Personal information
- Date of birth: 6 January 1933
- Place of birth: Dundee, Scotland
- Date of death: 14 February 2012 (aged 79)
- Height: 5 ft 9+3⁄4 in (1.77 m)
- Position: Wing half

Senior career*
- Years: Team / Apps / (Gls)
- 1952–1965: Sheffield Wednesday / 352 / (19)
- 1965: Peterborough United / 12 / (0)
- 1965–1969: Aldershot / 106 / (3)

Managerial career
- 1967–1968: Aldershot
- 1970–1971: Crewe Alexandra
- 1971–1972: Bury
- 1972–1981: Aldershot

= Tom McAnearney =

Scottish footballer and manager (1933–2012)

Tom McAnearney (6 January 1933 – 14 February 2012) was a Scottish football player and manager.

Born in Dundee, he played at Sheffield Wednesday, with his brother Jim, and later at Peterborough United and Aldershot. After he retired he joined the Sheffield Wednesday coaching staff.
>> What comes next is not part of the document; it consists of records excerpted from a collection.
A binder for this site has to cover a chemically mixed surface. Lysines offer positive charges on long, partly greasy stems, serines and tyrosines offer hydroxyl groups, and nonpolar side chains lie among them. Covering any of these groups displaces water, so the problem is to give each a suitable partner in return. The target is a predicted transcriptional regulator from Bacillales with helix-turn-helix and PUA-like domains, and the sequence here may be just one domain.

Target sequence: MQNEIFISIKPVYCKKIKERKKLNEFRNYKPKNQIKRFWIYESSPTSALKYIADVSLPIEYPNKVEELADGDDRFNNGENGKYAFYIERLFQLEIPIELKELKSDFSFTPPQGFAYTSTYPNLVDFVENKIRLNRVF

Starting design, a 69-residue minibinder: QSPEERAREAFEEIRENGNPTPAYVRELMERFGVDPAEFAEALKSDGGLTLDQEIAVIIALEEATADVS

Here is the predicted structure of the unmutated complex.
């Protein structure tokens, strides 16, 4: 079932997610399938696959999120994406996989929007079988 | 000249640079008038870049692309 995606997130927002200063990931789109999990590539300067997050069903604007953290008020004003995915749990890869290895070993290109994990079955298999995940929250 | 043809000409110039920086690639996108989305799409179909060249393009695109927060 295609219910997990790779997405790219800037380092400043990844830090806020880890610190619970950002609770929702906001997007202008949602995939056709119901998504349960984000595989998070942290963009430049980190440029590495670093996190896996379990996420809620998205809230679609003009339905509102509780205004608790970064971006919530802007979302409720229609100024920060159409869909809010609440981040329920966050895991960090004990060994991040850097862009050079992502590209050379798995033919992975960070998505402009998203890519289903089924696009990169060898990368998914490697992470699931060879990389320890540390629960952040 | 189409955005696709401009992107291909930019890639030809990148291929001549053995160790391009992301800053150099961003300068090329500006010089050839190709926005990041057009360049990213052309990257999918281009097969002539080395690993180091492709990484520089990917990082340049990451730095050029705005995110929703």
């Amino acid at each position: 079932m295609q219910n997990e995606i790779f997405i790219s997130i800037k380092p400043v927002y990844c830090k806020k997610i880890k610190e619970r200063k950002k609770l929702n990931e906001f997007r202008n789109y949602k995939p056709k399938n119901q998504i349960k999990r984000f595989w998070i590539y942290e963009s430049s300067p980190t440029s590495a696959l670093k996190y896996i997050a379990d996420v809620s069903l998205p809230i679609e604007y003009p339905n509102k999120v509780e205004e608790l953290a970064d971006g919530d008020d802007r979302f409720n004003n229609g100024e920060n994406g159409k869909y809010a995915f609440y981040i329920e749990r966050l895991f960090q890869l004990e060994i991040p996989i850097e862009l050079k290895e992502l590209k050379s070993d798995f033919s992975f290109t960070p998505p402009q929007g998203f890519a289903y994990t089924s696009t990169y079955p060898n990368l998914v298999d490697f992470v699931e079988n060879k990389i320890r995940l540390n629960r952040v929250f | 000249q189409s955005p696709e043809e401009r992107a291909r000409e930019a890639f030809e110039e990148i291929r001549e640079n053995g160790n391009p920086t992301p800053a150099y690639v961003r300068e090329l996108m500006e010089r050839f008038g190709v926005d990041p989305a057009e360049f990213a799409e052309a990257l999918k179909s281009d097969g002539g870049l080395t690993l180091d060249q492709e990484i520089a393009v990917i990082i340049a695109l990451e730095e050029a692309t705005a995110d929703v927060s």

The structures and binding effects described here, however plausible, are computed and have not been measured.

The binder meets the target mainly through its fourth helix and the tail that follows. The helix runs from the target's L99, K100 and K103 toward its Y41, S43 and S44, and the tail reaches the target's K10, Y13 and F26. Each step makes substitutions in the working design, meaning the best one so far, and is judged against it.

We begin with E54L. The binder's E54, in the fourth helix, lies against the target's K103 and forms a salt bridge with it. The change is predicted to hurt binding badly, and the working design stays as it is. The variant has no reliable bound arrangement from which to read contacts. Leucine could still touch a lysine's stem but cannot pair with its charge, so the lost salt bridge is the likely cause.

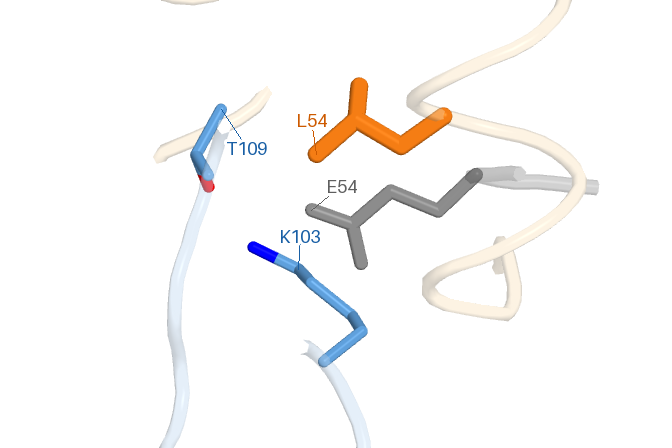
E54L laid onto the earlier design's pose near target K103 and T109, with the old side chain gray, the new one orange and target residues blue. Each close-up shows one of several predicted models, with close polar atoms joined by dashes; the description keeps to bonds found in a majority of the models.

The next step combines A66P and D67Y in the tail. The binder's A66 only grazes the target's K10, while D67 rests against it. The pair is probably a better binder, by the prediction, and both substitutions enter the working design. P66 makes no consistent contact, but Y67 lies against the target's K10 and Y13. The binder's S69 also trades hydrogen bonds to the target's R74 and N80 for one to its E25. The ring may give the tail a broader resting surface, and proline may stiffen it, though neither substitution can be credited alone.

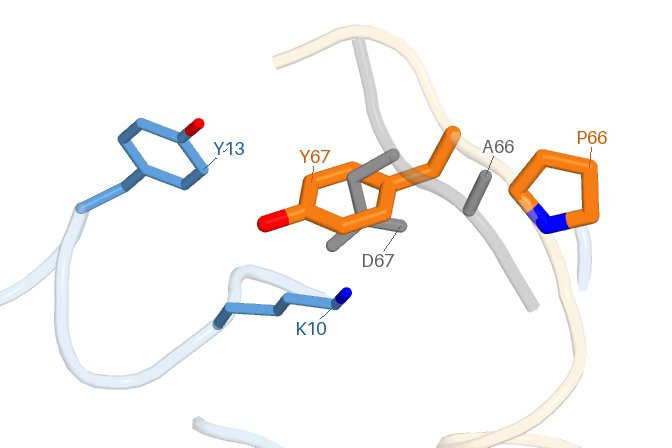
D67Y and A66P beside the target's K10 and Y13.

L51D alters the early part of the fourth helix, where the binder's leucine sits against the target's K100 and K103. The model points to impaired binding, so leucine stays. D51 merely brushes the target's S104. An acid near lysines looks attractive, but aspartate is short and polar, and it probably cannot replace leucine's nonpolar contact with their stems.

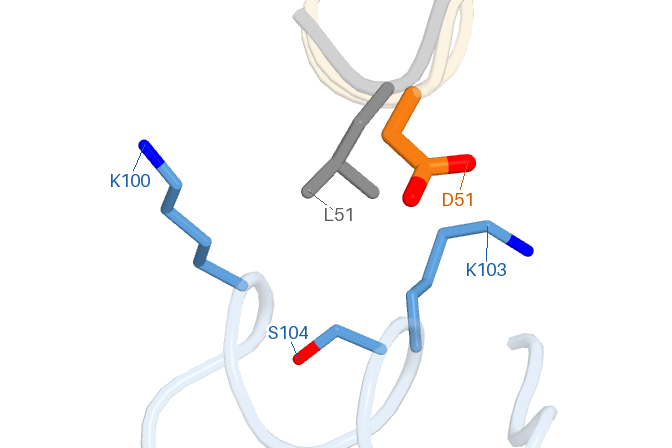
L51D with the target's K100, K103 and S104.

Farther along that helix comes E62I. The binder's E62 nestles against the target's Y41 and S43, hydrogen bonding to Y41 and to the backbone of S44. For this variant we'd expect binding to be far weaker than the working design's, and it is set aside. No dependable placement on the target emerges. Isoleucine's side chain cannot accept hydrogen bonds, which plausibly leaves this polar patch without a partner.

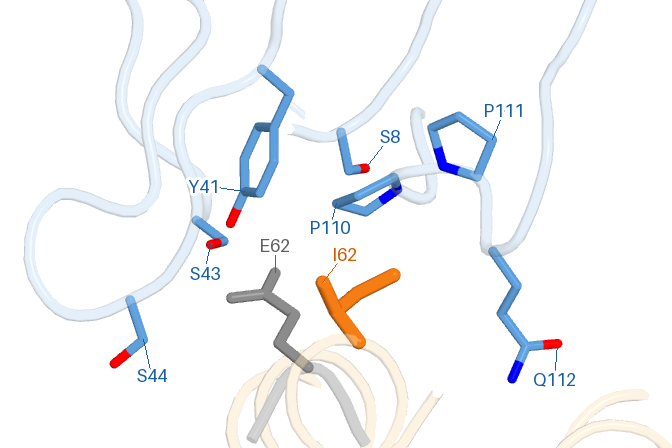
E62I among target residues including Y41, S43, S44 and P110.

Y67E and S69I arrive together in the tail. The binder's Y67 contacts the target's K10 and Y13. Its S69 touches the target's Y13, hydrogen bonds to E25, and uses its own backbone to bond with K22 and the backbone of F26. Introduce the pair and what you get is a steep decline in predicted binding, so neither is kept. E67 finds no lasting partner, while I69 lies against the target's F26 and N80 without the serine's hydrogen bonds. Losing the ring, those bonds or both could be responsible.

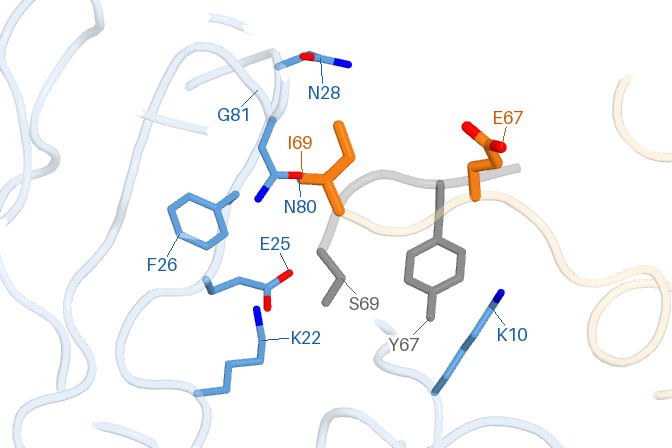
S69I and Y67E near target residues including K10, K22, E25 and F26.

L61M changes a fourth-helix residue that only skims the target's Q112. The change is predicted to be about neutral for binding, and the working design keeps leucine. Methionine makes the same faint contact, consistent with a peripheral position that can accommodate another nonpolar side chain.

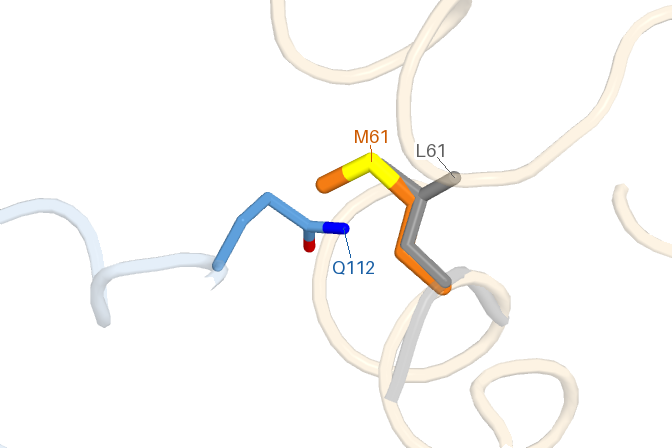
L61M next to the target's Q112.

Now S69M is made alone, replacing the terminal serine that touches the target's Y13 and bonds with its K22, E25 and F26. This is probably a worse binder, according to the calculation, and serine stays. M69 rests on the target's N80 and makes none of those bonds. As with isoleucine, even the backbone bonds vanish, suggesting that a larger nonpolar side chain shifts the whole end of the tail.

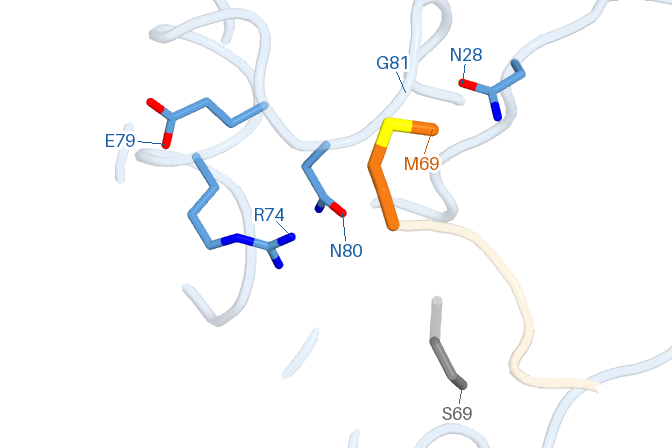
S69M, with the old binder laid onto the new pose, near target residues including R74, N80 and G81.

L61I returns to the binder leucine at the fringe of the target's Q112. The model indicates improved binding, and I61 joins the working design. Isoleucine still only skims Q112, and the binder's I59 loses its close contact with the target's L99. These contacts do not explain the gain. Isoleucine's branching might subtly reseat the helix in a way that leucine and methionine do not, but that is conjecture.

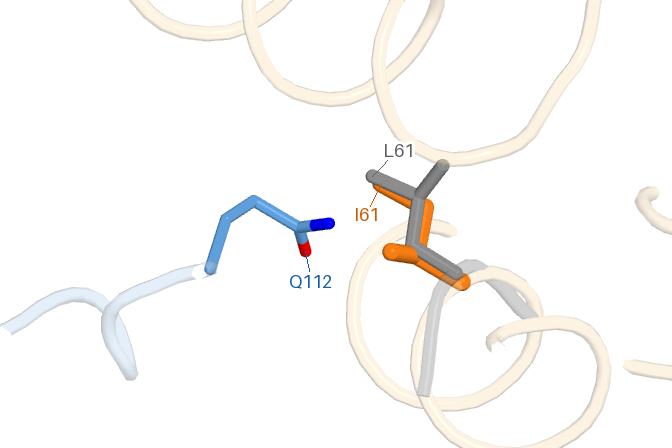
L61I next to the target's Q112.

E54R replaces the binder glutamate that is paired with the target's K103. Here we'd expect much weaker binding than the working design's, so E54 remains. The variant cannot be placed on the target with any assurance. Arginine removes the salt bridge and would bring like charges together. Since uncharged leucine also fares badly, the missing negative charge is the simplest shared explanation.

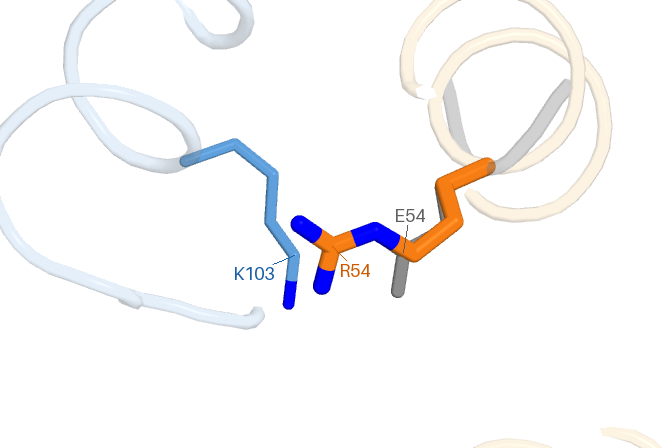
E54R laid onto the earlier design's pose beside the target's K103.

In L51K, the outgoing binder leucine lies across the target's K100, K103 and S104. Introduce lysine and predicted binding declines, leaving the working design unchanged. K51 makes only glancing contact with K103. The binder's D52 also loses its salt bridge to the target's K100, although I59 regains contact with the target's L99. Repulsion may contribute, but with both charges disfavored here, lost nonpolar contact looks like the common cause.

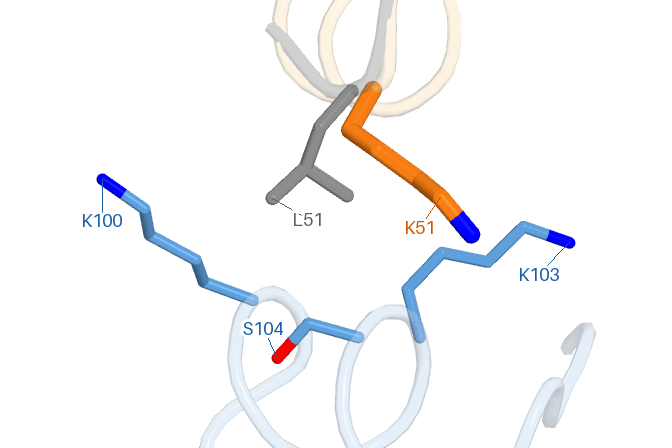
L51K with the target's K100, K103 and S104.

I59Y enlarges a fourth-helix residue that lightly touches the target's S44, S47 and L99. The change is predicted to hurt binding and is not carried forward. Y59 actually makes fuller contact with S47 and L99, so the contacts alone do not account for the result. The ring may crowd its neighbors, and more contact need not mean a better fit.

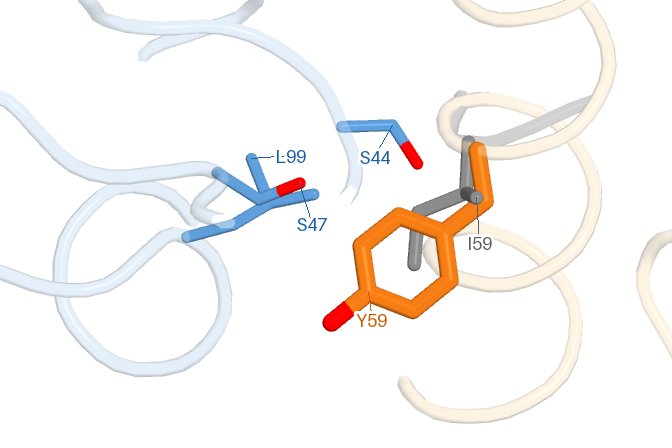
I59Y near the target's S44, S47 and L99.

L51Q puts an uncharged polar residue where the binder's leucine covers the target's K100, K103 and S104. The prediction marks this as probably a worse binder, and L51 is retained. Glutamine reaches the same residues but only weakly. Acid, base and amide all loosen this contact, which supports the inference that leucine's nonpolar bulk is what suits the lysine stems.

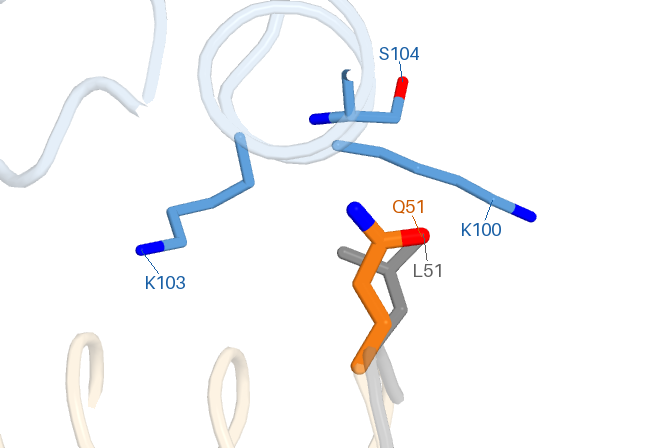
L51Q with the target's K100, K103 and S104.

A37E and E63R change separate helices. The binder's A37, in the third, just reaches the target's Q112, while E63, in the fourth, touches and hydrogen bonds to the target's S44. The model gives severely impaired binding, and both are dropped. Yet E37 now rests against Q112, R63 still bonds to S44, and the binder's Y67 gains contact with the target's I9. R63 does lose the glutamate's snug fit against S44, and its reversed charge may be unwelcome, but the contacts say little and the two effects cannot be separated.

He spent one season as manager of Crewe Alexandra.

In the early 1970s he took over as manager at Aldershot and managed them to their first ever promotion during the 1972-73 season and their highest ever league finish the following season.

McAnearney died on 14 February 2012, aged 79, from undisclosed causes.